Why I'm Trading Vista for XP

2008-01-10

For the last 2 (or 3?) months now, Fr0stbyte has been running Vista. At first, I thought Vista was one of the best upgrades ever: you gotta love the redesigned interface, Flip 3D, Areo and all, the new task bar with disk caching that makes searching incredibly fast. Also, DirectX 10 compatibility with all the newer games is a big big feature, specially for somebody like me who used to thing that he was going to play all the newest games maxed out. I pertinently knew that Vista would handicap performance, but I was ready to accept that (my box has plenty anyways, right?) but after several frustrating experiences, I decided that enough was enough: XP x64 is going back on my main system, and Vista is going to hell.
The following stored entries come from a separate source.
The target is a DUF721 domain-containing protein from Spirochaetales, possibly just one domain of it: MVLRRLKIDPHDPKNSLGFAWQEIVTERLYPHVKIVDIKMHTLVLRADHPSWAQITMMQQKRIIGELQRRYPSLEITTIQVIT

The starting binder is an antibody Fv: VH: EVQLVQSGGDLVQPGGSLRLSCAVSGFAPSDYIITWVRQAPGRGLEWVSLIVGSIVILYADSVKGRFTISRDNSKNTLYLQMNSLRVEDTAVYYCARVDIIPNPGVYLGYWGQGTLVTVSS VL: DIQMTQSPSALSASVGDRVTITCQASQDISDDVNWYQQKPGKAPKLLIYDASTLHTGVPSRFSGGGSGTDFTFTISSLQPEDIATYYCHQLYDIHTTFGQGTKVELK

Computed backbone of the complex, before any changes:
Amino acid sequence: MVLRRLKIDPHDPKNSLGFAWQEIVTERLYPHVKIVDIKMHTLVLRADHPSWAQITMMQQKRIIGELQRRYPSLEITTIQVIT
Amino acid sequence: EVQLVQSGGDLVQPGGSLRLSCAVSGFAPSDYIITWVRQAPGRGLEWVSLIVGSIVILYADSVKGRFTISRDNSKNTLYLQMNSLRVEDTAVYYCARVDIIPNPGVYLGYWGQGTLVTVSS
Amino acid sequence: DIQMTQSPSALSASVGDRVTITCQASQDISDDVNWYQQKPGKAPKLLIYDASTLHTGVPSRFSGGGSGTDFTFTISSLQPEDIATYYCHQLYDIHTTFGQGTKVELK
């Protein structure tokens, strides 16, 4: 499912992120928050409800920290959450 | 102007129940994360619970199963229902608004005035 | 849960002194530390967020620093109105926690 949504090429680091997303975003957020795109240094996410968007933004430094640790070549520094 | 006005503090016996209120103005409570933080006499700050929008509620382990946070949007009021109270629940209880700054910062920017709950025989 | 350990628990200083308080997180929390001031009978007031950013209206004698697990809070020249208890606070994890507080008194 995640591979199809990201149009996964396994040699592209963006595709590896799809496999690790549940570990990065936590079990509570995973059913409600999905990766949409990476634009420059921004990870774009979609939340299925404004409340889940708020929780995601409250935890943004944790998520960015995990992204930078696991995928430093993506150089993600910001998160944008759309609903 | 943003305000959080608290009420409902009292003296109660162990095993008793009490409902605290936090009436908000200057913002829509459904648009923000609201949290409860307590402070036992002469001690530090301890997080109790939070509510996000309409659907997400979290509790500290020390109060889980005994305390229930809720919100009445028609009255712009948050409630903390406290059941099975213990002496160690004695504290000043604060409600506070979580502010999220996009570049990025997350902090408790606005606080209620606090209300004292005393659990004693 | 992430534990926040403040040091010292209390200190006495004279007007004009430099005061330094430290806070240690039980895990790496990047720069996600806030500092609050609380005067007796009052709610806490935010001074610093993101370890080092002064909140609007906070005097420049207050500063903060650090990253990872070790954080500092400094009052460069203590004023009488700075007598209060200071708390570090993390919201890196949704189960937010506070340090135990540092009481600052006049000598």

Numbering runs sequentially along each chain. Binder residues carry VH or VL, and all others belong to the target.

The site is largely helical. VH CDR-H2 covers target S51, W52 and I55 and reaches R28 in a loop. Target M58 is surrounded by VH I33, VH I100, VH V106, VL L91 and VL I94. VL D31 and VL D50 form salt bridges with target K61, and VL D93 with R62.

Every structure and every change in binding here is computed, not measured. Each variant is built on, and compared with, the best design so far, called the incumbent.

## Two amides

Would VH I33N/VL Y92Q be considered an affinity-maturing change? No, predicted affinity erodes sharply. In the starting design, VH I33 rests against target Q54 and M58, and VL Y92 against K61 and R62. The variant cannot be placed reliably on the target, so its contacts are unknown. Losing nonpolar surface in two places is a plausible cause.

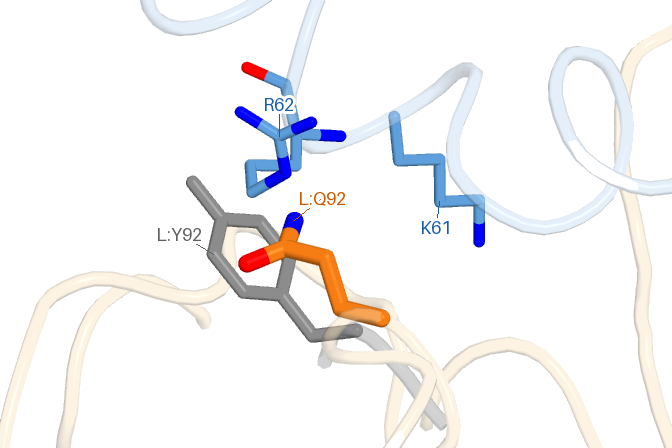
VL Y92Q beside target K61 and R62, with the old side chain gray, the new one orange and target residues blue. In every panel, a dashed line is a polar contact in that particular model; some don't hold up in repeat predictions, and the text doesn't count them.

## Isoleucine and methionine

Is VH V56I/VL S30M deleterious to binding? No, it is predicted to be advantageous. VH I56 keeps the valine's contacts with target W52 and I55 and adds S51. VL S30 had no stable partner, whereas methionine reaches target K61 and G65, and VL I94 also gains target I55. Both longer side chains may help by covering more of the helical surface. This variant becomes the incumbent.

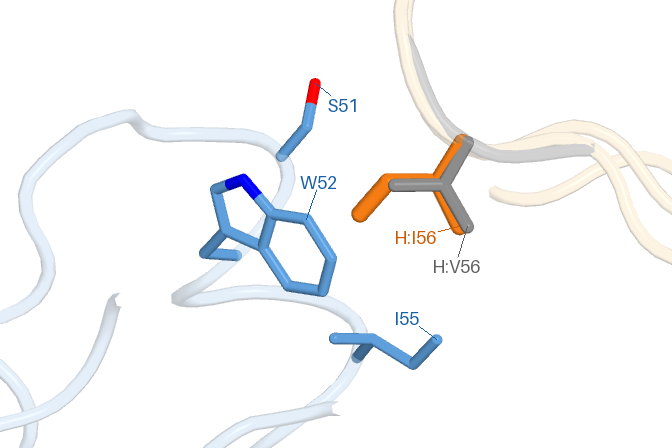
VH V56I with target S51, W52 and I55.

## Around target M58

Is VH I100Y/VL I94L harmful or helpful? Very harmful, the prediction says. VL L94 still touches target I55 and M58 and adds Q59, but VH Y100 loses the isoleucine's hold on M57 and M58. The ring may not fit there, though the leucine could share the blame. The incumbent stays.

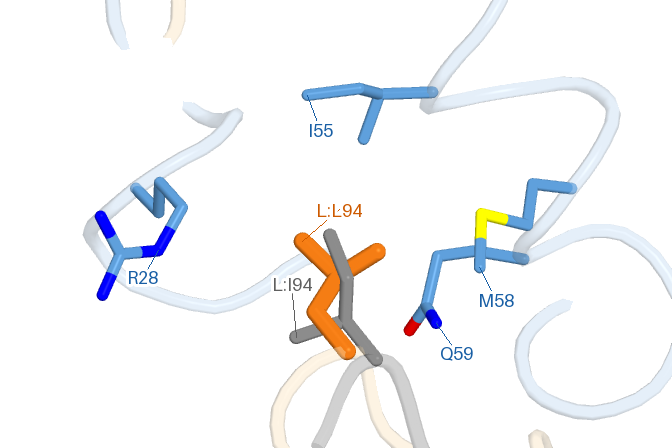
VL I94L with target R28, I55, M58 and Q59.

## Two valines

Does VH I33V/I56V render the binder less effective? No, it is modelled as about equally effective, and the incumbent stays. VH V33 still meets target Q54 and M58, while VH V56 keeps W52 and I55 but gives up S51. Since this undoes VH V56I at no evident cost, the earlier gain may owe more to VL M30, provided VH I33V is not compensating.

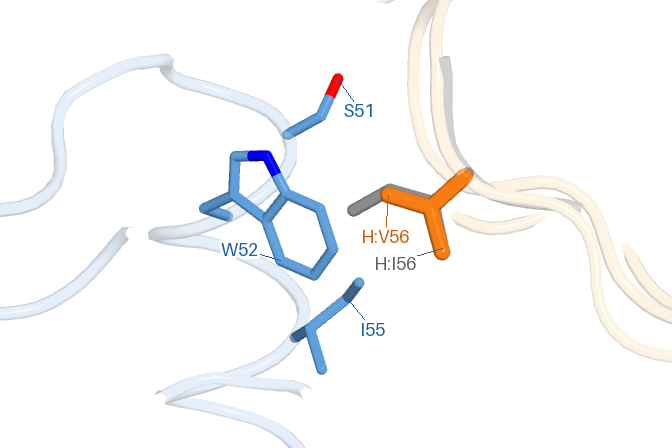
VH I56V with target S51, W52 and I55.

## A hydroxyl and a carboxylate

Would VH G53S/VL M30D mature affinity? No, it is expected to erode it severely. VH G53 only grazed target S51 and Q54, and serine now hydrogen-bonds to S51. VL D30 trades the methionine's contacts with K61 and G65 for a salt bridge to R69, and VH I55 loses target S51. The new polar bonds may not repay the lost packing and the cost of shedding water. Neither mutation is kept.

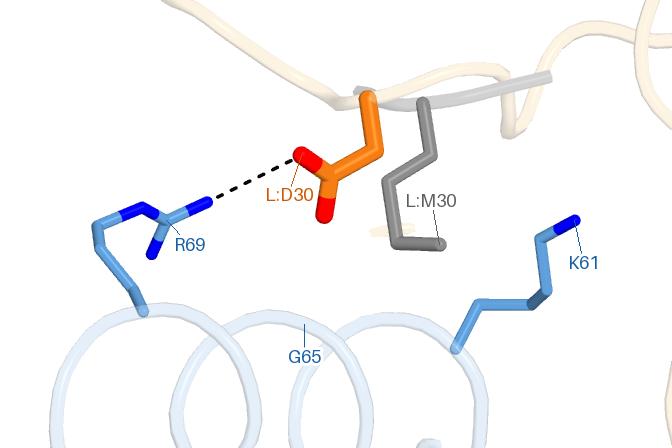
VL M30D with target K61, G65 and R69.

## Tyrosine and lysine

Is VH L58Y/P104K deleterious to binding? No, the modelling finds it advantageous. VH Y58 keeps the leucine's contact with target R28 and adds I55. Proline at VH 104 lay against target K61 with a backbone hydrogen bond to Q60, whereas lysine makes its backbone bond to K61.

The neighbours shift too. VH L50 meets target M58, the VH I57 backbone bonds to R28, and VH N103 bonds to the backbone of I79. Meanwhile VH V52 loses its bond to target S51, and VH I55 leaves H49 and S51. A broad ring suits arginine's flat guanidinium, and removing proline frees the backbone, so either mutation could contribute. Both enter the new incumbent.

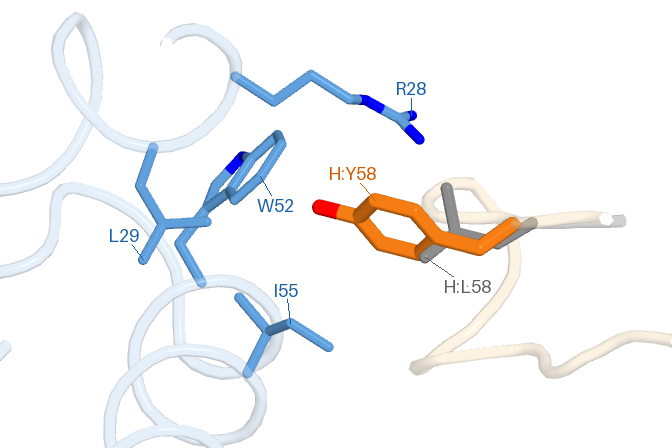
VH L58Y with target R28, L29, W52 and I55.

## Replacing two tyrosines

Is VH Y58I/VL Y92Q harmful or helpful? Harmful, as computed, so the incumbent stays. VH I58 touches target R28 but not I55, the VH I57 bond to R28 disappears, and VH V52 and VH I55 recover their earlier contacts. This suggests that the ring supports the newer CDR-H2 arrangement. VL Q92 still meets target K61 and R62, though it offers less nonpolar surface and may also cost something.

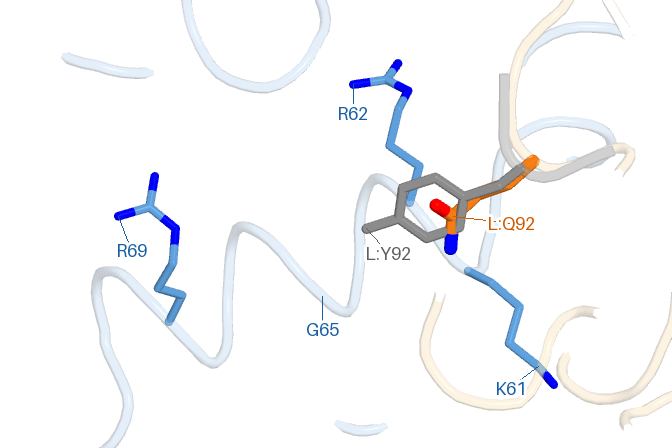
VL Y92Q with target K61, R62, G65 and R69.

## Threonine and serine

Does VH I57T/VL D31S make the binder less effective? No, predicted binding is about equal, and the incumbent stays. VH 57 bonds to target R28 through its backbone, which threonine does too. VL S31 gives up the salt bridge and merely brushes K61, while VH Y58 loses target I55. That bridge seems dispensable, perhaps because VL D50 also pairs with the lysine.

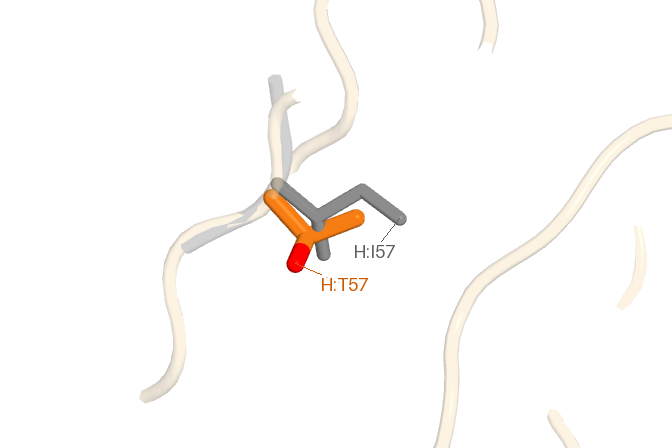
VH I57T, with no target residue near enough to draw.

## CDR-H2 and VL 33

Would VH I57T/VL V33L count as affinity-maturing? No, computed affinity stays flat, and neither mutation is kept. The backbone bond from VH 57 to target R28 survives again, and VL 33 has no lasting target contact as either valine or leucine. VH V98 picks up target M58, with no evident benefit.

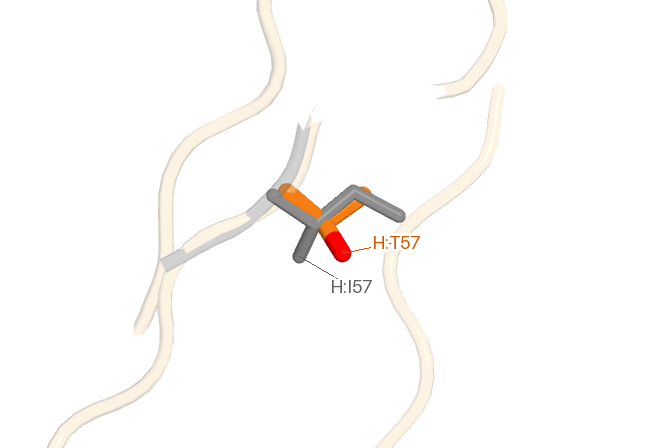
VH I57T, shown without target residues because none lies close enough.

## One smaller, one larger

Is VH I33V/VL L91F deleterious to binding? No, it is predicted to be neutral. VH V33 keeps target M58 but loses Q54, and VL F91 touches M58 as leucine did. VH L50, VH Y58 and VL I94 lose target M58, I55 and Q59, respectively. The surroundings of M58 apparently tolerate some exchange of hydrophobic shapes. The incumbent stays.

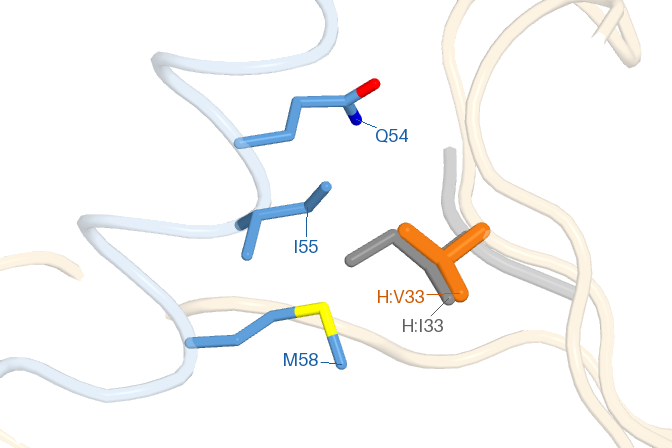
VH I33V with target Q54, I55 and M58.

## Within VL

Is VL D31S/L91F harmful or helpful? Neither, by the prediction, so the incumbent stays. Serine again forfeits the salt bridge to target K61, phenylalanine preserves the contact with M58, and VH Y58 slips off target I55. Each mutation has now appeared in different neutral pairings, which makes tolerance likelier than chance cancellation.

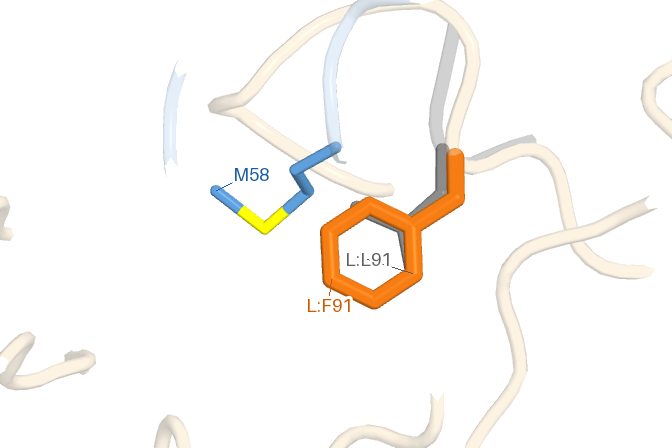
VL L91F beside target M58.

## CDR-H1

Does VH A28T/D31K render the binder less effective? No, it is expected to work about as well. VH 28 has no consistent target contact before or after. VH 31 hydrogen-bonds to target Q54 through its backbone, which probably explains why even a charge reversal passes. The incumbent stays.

First issue: compatibility. As if the new x64 architecture and WOW64 32 bit emulator issues weren’t enough, Vista provides even more complications with software compatibility. Since Vista is based on a whole new kernel which has strictly nothing to do with NT 5, which was the engine for Windows 2000 and XP, unexplained crashes are pretty common. In this two month period, I would swear that I’ve had more software fatal exceptions than in the past two years of my life, and it’s not like I’ve been running pre-beta software all the time. Not a program was spared: Xfire, Crysis, WoW, Quake Wars, Google Sketchup, iTunes, Last.fm, Folding @ Home, all of them borked a bit at some point or another, and most of them are official announced as compatible with Vista. Some programs, either older or unsupported for a while, IE 3dMark01 SE and Aquamark, refused to work at all, to my great despair. Also, some games that used to work earlier just stopped working altogether after a couple of weeks of normal use. WTF? I bought those, and I need to be able to play them whenever the heck I want to. Vista 0, XP 1.
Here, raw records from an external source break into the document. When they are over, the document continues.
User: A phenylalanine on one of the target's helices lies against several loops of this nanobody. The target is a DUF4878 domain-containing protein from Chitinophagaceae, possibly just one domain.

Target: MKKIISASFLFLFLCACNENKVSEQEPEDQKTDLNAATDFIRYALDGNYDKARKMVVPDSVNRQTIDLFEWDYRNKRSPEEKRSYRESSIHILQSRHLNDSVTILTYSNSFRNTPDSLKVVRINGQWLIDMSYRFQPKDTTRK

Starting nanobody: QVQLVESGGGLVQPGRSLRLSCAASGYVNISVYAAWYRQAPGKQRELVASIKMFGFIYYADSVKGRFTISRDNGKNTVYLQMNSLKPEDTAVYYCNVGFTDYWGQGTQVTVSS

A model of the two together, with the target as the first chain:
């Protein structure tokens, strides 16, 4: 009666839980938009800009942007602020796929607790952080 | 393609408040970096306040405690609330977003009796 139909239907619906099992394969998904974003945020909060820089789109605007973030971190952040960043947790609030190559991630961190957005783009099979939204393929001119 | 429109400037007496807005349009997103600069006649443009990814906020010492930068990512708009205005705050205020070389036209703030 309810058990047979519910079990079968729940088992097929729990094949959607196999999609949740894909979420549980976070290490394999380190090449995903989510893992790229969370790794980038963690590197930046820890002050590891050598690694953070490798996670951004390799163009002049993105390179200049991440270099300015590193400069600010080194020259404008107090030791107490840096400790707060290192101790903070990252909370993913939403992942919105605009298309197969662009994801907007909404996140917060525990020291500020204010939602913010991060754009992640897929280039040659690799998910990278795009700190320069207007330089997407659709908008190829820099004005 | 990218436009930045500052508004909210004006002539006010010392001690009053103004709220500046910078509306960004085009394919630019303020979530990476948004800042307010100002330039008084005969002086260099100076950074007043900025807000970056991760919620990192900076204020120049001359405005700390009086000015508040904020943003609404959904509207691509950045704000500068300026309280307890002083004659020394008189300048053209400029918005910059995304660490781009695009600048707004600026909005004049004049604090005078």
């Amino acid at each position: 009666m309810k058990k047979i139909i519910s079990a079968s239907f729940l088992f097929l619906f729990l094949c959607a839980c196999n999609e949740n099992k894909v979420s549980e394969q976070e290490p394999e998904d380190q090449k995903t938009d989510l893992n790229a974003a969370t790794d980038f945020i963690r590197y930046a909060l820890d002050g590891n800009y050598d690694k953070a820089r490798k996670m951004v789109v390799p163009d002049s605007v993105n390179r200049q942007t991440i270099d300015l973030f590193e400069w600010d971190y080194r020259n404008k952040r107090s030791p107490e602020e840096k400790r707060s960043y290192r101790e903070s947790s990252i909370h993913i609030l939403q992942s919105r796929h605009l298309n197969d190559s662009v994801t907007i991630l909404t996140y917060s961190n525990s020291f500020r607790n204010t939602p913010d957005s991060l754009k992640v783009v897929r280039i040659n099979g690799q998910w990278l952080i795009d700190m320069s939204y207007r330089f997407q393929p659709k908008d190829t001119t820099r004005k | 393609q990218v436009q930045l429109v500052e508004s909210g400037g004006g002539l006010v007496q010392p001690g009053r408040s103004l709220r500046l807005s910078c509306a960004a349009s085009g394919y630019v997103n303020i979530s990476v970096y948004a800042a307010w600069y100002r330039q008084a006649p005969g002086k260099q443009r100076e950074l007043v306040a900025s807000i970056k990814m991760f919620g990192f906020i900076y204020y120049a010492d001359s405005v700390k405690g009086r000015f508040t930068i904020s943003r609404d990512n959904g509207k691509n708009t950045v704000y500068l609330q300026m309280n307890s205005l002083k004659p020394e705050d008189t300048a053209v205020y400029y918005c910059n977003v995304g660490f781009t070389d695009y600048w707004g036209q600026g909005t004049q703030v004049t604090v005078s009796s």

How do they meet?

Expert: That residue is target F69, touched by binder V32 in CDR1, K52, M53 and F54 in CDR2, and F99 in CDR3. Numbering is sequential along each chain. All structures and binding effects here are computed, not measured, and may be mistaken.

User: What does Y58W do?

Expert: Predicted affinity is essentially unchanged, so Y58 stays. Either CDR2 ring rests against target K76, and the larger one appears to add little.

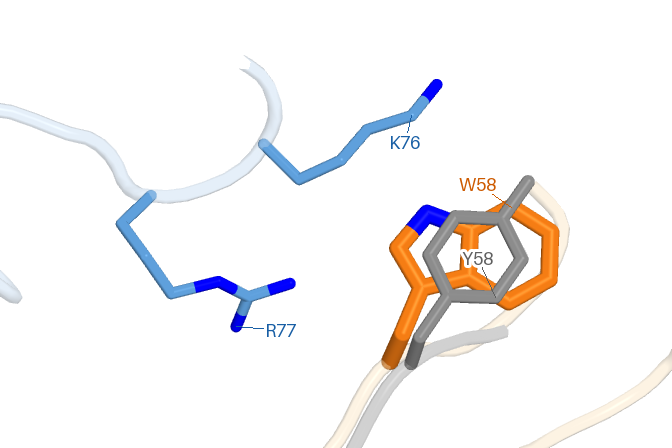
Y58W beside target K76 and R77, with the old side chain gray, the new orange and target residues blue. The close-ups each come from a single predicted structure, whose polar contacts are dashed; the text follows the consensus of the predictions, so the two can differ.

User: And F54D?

Secondly, I realized that the performance issues it gave me weren’t exactly worth it. Let’s get it straight, most of the games that I play aren’t DX10, so just there, appeal isn’t as strong. When you add to that the fact that the difference between DX9c and DX10 isn’t actually mind blowing, (proof?) so the difference in my situation between XP and Vista is running Crysis at medium settings under DX10, or running at high or with more anti aliasing with the same frame rates under DX9. Delta(Medium, High) > Delta(DX10,DX9). Plus, I really want to pop the 14k 3dMarks like all the home-dawgs at OCN with the same card. According to me, the nVidia 8 series just wasn’t ready for something like DX10, it just isn’t ripe yet. Let’s see if the 9 series and the newer G100 scheduled for this quarter will change something with DX10.1.

Lastly, I hate how inflexible, oversimplified and idiot-proof Vista is: it seems that you can’t change a single system setting the OS asking you to undo it. At first , decided to keep the annoying UAC messages, mostly because I was too much of a lazy ass to mess around with it. When I finally took a stand and decided to turn it off, I got a message at every boot telling me to turn it back on, and “Don’t remind me again” wasn’t an option. The same security system spoiled my NFS:Carbon saved games and most of my installs of EA produced games after applying updates also won’t let me access certain My Document files with certain programs, even if the said program is run as administrator. Bottom line, I’m just tired of all the messing around.

So for all these reasons, I’m flushing Vista. It was great while it happened, but I just don’t think that I’m ready for such a change.